[WORKING DATA]
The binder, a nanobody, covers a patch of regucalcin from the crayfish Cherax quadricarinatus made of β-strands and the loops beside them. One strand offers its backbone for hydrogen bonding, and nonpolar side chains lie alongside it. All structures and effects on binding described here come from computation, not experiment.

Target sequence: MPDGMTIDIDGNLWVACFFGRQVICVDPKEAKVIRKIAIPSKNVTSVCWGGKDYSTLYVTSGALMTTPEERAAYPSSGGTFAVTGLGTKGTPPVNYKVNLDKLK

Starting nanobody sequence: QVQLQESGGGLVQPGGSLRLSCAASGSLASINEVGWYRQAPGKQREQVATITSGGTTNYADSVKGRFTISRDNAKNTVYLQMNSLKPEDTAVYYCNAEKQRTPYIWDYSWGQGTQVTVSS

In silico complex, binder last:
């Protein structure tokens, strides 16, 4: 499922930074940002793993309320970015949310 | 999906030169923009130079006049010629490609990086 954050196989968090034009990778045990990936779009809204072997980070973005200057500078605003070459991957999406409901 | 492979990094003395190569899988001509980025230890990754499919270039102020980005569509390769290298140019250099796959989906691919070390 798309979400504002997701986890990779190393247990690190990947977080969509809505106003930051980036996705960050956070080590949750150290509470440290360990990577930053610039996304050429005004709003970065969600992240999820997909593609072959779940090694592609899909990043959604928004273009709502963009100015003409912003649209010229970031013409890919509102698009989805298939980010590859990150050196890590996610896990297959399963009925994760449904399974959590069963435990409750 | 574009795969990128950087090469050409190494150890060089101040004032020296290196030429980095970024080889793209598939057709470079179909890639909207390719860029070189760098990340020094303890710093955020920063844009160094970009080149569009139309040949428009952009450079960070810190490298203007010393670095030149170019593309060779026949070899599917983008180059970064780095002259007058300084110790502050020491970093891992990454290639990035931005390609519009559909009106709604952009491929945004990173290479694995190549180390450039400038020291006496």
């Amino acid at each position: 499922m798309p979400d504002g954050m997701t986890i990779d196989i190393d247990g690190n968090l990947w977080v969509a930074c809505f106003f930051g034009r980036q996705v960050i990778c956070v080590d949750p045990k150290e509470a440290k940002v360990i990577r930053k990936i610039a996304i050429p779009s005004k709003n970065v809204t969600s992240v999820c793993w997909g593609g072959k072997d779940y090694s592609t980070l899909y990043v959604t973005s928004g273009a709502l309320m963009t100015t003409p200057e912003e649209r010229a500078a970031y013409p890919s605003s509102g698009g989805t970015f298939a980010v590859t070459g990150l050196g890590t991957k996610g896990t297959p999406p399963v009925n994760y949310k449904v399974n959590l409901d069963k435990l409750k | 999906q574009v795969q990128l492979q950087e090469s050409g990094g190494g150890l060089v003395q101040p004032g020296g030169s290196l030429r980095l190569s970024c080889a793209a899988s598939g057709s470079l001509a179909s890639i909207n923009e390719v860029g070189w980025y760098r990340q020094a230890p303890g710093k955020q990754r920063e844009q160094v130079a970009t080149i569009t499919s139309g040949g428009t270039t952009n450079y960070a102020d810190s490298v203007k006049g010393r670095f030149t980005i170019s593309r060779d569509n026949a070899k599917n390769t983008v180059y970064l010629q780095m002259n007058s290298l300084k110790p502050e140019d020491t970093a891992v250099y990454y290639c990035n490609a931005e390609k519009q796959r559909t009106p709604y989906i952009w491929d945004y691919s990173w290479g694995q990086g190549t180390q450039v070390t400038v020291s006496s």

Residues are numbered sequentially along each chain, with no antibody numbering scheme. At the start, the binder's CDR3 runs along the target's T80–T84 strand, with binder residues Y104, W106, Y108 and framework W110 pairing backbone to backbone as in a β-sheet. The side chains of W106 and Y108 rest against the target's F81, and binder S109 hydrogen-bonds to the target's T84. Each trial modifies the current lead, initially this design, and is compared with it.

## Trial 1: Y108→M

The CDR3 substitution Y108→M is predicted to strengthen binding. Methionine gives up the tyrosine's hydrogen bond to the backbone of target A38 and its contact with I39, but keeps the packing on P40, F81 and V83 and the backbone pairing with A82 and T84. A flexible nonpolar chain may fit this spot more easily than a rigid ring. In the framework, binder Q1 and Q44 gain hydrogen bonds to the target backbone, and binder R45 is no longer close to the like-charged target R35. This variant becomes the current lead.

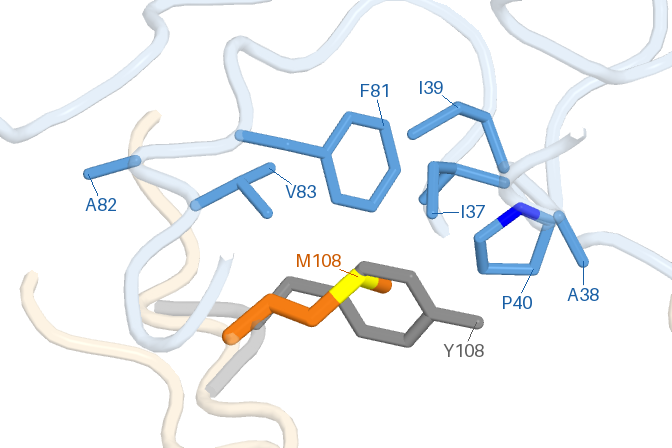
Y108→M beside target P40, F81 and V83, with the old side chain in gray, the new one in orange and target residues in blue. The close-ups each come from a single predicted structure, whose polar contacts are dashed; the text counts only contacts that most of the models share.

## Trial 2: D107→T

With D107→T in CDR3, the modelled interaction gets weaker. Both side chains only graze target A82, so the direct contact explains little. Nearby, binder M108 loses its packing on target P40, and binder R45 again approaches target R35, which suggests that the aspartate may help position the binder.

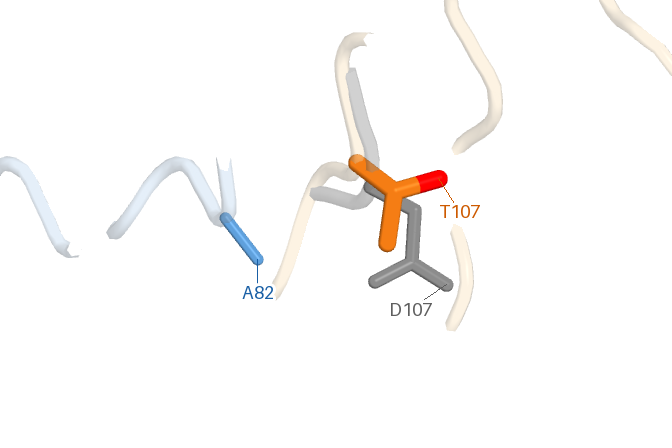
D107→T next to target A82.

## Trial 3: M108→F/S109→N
[/WORKING DATA]
YOUR TASK — The result should be the same data as above, line for line, with the pictures gone.

WORKED SOLUTION —
The binder, a nanobody, covers a patch of regucalcin from the crayfish Cherax quadricarinatus made of β-strands and the loops beside them. One strand offers its backbone for hydrogen bonding, and nonpolar side chains lie alongside it. All structures and effects on binding described here come from computation, not experiment.

Target sequence: MPDGMTIDIDGNLWVACFFGRQVICVDPKEAKVIRKIAIPSKNVTSVCWGGKDYSTLYVTSGALMTTPEERAAYPSSGGTFAVTGLGTKGTPPVNYKVNLDKLK

Starting nanobody sequence: QVQLQESGGGLVQPGGSLRLSCAASGSLASINEVGWYRQAPGKQREQVATITSGGTTNYADSVKGRFTISRDNAKNTVYLQMNSLKPEDTAVYYCNAEKQRTPYIWDYSWGQGTQVTVSS

In silico complex, binder last:
């Protein structure tokens, strides 16, 4: 499922930074940002793993309320970015949310 | 999906030169923009130079006049010629490609990086 954050196989968090034009990778045990990936779009809204072997980070973005200057500078605003070459991957999406409901 | 492979990094003395190569899988001509980025230890990754499919270039102020980005569509390769290298140019250099796959989906691919070390 798309979400504002997701986890990779190393247990690190990947977080969509809505106003930051980036996705960050956070080590949750150290509470440290360990990577930053610039996304050429005004709003970065969600992240999820997909593609072959779940090694592609899909990043959604928004273009709502963009100015003409912003649209010229970031013409890919509102698009989805298939980010590859990150050196890590996610896990297959399963009925994760449904399974959590069963435990409750 | 574009795969990128950087090469050409190494150890060089101040004032020296290196030429980095970024080889793209598939057709470079179909890639909207390719860029070189760098990340020094303890710093955020920063844009160094970009080149569009139309040949428009952009450079960070810190490298203007010393670095030149170019593309060779026949070899599917983008180059970064780095002259007058300084110790502050020491970093891992990454290639990035931005390609519009559909009106709604952009491929945004990173290479694995190549180390450039400038020291006496």
């Amino acid at each position: 499922m798309p979400d504002g954050m997701t986890i990779d196989i190393d247990g690190n968090l990947w977080v969509a930074c809505f106003f930051g034009r980036q996705v960050i990778c956070v080590d949750p045990k150290e509470a440290k940002v360990i990577r930053k990936i610039a996304i050429p779009s005004k709003n970065v809204t969600s992240v999820c793993w997909g593609g072959k072997d779940y090694s592609t980070l899909y990043v959604t973005s928004g273009a709502l309320m963009t100015t003409p200057e912003e649209r010229a500078a970031y013409p890919s605003s509102g698009g989805t970015f298939a980010v590859t070459g990150l050196g890590t991957k996610g896990t297959p999406p399963v009925n994760y949310k449904v399974n959590l409901d069963k435990l409750k | 999906q574009v795969q990128l492979q950087e090469s050409g990094g190494g150890l060089v003395q101040p004032g020296g030169s290196l030429r980095l190569s970024c080889a793209a899988s598939g057709s470079l001509a179909s890639i909207n923009e390719v860029g070189w980025y760098r990340q020094a230890p303890g710093k955020q990754r920063e844009q160094v130079a970009t080149i569009t499919s139309g040949g428009t270039t952009n450079y960070a102020d810190s490298v203007k006049g010393r670095f030149t980005i170019s593309r060779d569509n026949a070899k599917n390769t983008v180059y970064l010629q780095m002259n007058s290298l300084k110790p502050e140019d020491t970093a891992v250099y990454y290639c990035n490609a931005e390609k519009q796959r559909t009106p709604y989906i952009w491929d945004y691919s990173w290479g694995q990086g190549t180390q450039v070390t400038v020291s006496s």

Residues are numbered sequentially along each chain, with no antibody numbering scheme. At the start, the binder's CDR3 runs along the target's T80–T84 strand, with binder residues Y104, W106, Y108 and framework W110 pairing backbone to backbone as in a β-sheet. The side chains of W106 and Y108 rest against the target's F81, and binder S109 hydrogen-bonds to the target's T84. Each trial modifies the current lead, initially this design, and is compared with it.

## Trial 1: Y108→M

The CDR3 substitution Y108→M is predicted to strengthen binding. Methionine gives up the tyrosine's hydrogen bond to the backbone of target A38 and its contact with I39, but keeps the packing on P40, F81 and V83 and the backbone pairing with A82 and T84. A flexible nonpolar chain may fit this spot more easily than a rigid ring. In the framework, binder Q1 and Q44 gain hydrogen bonds to the target backbone, and binder R45 is no longer close to the like-charged target R35. This variant becomes the current lead.

Y108→M beside target P40, F81 and V83, with the old side chain in gray, the new one in orange and target residues in blue. The close-ups each come from a single predicted structure, whose polar contacts are dashed; the text counts only contacts that most of the models share.

## Trial 2: D107→T

With D107→T in CDR3, the modelled interaction gets weaker. Both side chains only graze target A82, so the direct contact explains little. Nearby, binder M108 loses its packing on target P40, and binder R45 again approaches target R35, which suggests that the aspartate may help position the binder.

D107→T next to target A82.

## Trial 3: M108→F/S109→N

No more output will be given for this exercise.